=== Exercise aim ===
Copy word for word the lines in the records below, starting at the line with "Structural biologist: No, predicted" and ending at the line with "Biochemist: Imagine a". Skip the pictures.

##########

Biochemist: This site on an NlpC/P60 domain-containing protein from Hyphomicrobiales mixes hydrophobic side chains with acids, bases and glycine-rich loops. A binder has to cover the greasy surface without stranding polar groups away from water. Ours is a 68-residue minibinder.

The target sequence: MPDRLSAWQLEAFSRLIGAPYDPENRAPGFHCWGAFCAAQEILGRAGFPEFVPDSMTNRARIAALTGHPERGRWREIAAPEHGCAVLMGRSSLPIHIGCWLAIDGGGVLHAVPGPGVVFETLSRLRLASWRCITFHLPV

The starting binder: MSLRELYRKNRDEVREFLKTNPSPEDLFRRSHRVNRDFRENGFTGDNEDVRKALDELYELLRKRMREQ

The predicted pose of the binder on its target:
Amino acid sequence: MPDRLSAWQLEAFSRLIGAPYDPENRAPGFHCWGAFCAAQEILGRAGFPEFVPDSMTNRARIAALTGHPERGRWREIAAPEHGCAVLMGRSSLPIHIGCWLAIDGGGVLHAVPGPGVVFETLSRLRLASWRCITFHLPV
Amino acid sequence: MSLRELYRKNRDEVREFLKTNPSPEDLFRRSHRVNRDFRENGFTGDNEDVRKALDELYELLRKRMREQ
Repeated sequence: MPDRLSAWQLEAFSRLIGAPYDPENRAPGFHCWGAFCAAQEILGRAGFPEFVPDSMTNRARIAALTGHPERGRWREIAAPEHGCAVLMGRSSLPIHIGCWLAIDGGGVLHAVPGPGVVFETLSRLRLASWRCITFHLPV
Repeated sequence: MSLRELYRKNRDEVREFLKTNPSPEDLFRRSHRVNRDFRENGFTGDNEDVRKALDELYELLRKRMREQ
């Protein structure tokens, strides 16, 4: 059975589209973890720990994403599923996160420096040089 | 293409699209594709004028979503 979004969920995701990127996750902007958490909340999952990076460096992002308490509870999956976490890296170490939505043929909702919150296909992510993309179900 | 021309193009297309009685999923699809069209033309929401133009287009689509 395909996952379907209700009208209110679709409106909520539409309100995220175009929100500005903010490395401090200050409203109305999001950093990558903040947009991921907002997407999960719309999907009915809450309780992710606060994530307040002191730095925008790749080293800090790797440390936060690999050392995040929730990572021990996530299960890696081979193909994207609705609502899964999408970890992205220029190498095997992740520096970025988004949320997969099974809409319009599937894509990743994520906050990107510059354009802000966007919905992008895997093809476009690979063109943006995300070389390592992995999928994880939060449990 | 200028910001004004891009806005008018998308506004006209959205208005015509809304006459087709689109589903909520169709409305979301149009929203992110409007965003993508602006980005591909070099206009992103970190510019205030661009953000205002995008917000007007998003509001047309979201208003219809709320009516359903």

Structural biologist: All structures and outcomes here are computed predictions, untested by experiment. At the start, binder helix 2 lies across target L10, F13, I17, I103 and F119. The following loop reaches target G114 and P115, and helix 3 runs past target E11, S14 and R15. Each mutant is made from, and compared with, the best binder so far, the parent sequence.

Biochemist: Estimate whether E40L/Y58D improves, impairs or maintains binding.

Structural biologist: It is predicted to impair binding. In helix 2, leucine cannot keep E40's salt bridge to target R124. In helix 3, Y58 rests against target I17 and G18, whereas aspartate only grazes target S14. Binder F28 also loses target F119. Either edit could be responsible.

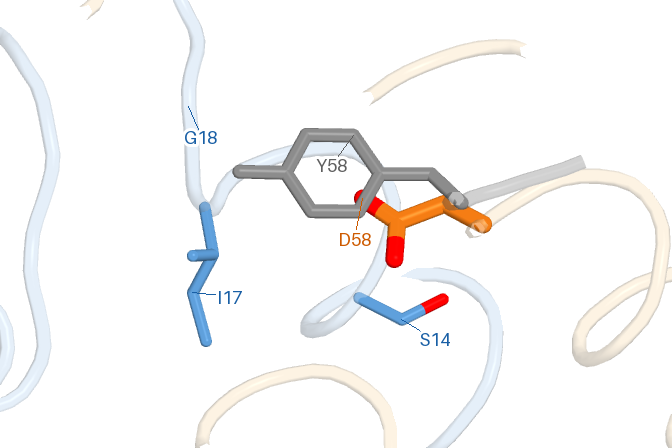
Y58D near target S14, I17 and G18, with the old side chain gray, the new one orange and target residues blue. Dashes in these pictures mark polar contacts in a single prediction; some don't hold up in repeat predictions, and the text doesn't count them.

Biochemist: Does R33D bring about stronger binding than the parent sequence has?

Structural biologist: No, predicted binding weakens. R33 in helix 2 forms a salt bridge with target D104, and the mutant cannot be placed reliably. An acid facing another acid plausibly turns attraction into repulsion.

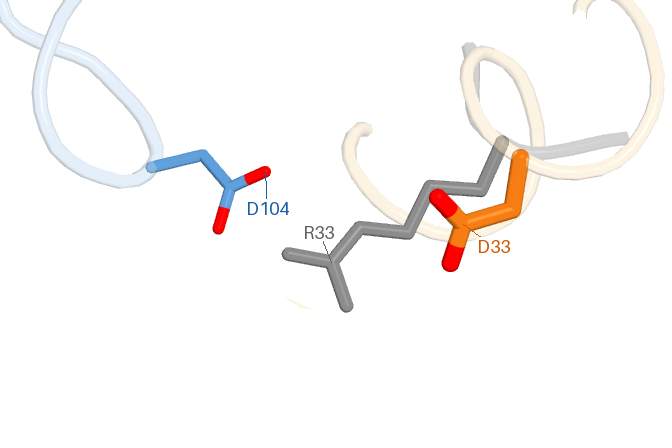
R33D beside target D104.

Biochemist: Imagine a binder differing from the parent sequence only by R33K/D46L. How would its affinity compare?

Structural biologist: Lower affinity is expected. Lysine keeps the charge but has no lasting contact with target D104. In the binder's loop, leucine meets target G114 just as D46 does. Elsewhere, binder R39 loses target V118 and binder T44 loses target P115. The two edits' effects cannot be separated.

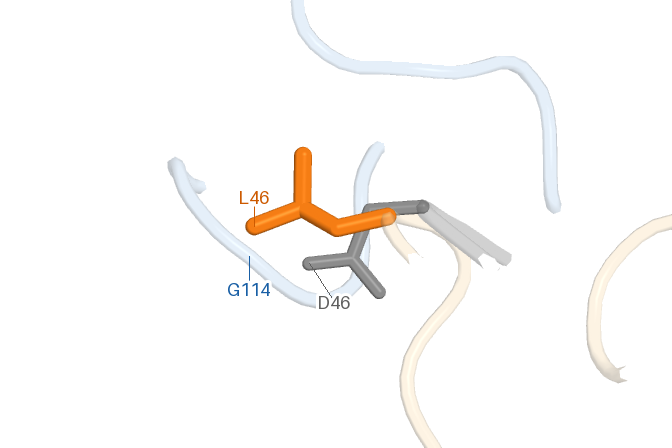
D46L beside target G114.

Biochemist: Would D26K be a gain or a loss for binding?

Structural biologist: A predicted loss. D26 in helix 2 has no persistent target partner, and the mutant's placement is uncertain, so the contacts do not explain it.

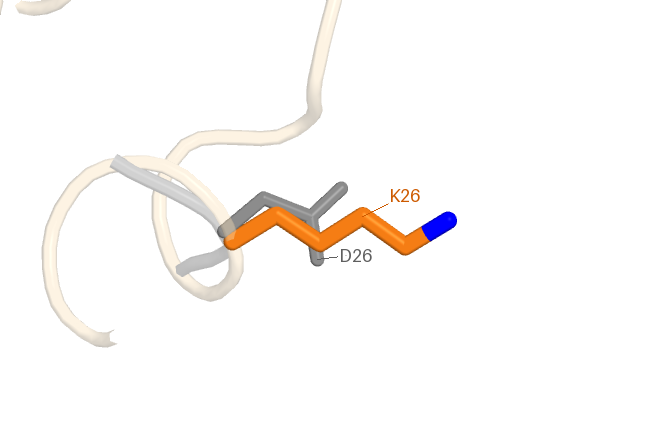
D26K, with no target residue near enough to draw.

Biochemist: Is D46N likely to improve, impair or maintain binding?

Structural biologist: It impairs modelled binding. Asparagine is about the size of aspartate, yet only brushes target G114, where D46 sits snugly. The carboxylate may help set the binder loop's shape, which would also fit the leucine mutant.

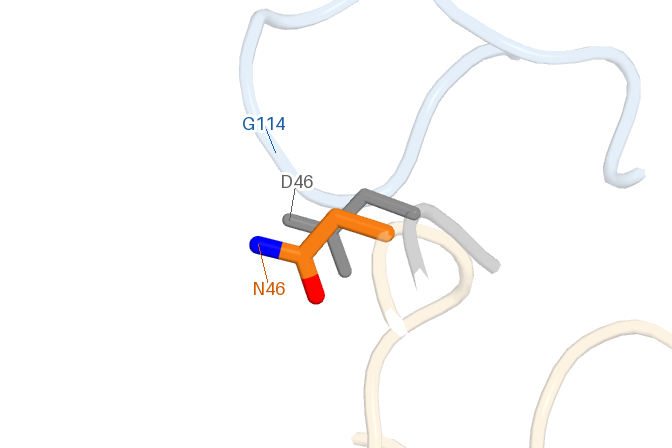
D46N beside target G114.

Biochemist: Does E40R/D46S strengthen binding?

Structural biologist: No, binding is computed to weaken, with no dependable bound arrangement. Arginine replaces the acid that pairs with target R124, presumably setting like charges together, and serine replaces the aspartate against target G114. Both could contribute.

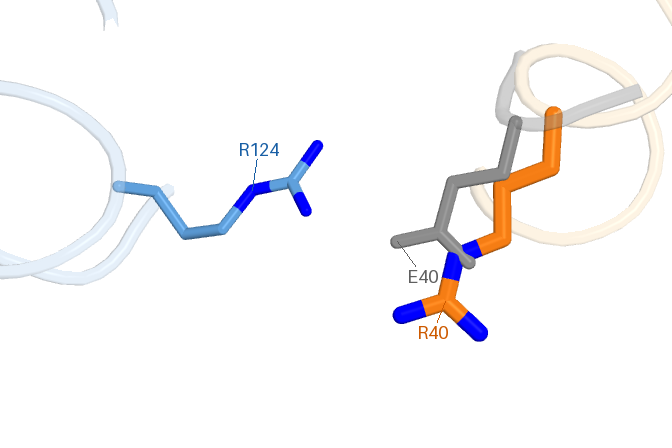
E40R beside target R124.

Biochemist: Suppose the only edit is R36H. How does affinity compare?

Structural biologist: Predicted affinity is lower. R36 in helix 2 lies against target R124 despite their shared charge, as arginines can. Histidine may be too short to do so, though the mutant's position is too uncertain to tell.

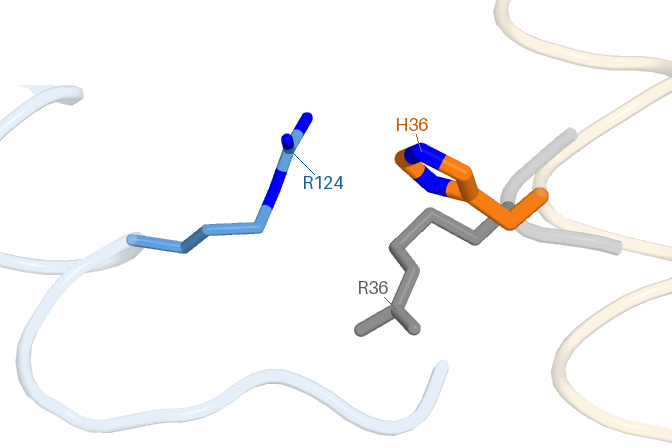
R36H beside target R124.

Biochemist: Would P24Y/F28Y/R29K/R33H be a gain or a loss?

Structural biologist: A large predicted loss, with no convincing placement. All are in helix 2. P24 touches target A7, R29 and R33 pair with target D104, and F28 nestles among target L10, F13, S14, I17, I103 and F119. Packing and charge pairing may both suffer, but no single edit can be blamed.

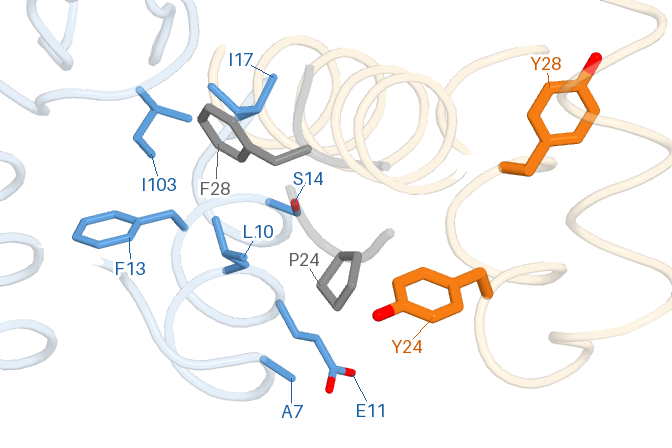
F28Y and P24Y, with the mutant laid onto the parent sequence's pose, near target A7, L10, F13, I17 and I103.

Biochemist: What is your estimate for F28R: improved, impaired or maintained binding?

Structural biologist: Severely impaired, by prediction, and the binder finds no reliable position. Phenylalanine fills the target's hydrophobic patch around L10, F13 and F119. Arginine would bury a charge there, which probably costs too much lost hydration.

##########

=== Written solution ===
Structural biologist: No, predicted binding weakens. R33 in helix 2 forms a salt bridge with target D104, and the mutant cannot be placed reliably. An acid facing another acid plausibly turns attraction into repulsion.

R33D beside target D104.

Biochemist: Imagine a binder differing from the parent sequence only by R33K/D46L. How would its affinity compare?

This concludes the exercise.